なんでも、できたばかりで特大セールをやっているらしい。
これは人ゴミがうざそうだ。
「こんなときに特大セールって……」
ポツリと呟いた俺の独り言を、後部座席で隣に座っている朱美が拾った。
「なに言ってるの。特大セールだからこの旅行を決めたのよ。色々と爆買いするチャンスなんだから。祐也の服もすぐ着れなくなっちゃうと思うし」
うぇ~。
今のところ金には余裕があるって言ってたのに………。
そして、俺のやる気の無さを感じ取ったのだろう。
朱美は少し慌てた感じで付け加えた。
「祐也の欲しいものも買ってあげるわよ?普段はダメなものも今日だけ特別よ」
欲しいものか。
こっちに転生してから、驚く程ぐーたらしてて特に考えてなかったな。
あまりにも平和すぎて。
ダメだ、思い付かない。
朱美のお腹の中に新しい命が無ければ兄弟って答えたんだが、それ以外だと………。
あっ、あれにしよう!
「じゃあ、バスケットボールがいい」
「バスケットボール?」
朱美にとって、その答えは予想外だったのだろう。
おうむ返しに聞いてきた。顔になぜ?と出ている。
「バスケやってみたくて」
「あら。野球じゃなくて?いつも一生懸命素振りしてるし、パパと楽しそうにキャッチボールもしてるのに?」
素振りは、魔法訓練のカモフラージュで。
キャッチボールは、ただ単純に親とやったことがなくて憧れだっただけだ。
実際やってみると、めっちゃ楽しかったが。
「野球もいいけど、バスケやってみたいな。こないだテレビ見て格好良かったから」
朱美に言う理由は適当だ。
本当の理由は、前々世で中学のときに母親が死んだショックで辞めたバスケを再びやりたくなったからだ。

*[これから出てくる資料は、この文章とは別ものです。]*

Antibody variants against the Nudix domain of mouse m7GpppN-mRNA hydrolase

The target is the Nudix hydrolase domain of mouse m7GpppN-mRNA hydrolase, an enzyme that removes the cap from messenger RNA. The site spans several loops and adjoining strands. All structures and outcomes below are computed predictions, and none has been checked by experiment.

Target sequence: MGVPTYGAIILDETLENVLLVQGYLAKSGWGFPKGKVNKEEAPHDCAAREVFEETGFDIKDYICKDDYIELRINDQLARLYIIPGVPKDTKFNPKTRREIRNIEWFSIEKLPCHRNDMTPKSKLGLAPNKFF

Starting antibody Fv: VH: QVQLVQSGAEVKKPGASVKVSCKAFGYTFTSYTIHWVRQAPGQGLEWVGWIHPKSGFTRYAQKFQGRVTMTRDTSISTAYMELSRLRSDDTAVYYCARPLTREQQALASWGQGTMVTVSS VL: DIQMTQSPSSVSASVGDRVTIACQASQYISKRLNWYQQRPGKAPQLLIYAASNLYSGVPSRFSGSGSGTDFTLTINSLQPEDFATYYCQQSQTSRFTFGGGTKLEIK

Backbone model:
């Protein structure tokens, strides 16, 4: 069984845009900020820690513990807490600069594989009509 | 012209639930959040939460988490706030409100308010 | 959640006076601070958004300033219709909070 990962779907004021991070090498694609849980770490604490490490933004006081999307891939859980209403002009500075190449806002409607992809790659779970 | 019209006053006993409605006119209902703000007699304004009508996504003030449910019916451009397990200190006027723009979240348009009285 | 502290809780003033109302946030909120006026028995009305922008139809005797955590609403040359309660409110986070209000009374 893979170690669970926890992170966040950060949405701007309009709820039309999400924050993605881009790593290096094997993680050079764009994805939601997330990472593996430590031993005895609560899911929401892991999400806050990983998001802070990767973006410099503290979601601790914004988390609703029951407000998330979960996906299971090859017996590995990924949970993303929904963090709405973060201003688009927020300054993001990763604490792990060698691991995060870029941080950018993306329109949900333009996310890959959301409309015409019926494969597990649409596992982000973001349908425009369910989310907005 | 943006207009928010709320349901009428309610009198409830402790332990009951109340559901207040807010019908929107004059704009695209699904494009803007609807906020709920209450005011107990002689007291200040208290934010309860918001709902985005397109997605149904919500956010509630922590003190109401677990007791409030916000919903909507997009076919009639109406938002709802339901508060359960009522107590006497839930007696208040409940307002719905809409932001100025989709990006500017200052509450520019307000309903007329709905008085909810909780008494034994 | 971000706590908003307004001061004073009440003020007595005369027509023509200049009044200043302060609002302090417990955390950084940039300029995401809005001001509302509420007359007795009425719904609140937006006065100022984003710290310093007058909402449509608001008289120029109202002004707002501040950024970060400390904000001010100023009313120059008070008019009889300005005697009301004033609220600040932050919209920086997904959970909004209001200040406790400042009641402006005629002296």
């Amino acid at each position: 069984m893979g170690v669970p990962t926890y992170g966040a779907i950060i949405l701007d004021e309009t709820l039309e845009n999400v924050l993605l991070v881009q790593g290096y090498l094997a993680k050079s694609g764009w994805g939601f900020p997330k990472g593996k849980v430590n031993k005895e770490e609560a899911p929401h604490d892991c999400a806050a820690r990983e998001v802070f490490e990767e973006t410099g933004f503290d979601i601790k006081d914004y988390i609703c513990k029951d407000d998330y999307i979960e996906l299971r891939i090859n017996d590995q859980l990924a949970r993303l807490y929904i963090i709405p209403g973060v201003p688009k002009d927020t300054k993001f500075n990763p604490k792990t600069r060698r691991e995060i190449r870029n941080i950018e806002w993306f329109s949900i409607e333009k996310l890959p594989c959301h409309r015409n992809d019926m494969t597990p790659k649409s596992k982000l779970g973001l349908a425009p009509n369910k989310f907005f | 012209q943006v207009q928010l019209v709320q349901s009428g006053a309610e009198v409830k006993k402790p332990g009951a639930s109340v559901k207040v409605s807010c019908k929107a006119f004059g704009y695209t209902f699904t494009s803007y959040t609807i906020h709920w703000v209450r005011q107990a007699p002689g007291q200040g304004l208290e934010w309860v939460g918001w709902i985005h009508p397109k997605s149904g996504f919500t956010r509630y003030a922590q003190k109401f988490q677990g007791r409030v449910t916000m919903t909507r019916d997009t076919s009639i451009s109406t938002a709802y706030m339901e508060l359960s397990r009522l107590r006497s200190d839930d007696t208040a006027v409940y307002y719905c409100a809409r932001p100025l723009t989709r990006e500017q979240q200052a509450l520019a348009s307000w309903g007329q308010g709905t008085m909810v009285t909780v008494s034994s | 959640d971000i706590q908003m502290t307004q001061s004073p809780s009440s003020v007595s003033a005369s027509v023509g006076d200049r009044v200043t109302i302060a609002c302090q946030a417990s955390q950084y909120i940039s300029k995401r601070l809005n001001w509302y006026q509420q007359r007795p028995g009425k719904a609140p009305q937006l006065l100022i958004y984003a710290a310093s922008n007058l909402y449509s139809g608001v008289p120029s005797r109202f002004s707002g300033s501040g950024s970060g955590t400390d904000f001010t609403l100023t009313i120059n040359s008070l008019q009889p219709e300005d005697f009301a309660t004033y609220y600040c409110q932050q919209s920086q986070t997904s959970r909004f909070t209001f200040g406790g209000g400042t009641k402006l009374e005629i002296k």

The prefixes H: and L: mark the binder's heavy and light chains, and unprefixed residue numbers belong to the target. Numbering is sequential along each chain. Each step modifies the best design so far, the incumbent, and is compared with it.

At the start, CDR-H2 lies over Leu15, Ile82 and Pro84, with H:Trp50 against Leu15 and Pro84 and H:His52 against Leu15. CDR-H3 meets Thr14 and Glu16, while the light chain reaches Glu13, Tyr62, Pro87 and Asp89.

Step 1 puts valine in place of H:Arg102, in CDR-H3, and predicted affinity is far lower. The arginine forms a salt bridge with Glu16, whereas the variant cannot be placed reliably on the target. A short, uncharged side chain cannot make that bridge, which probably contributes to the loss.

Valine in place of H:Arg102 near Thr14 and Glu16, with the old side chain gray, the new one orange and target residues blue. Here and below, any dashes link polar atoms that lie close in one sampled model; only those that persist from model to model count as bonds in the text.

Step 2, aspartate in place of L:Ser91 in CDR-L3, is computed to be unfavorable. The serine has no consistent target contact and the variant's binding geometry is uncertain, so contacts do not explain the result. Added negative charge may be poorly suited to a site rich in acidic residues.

「いいじゃないか、バスケ。パパが子供の頃は丁度◯◯のバスケって漫画が流行っててな。よく遊んだものだ」
運転中の恭介が前を見ながら、会話に入ってくる。
漫画か。
欲しいもの、それもありだな。
ここ20年分の漫画をありったけ読むというのも悪くない。
「それ面白いの?」
そう聞いた自分の顔は見えないが、恐らくわくわくしているのが顔に出ているはずだ。
朱美は隣で苦笑いしている。
「あぁ、面白いぞ。そういえば、祐也はパパの実家に来たことはなかったな。今度行くか?漫画部屋があるぞ」
「いく!」
人混みで萎えていた気持ちを横に置いて、その後の俺は上機嫌だった。
まもなくして、巨大複合施設『レインボーモール』へ到着した。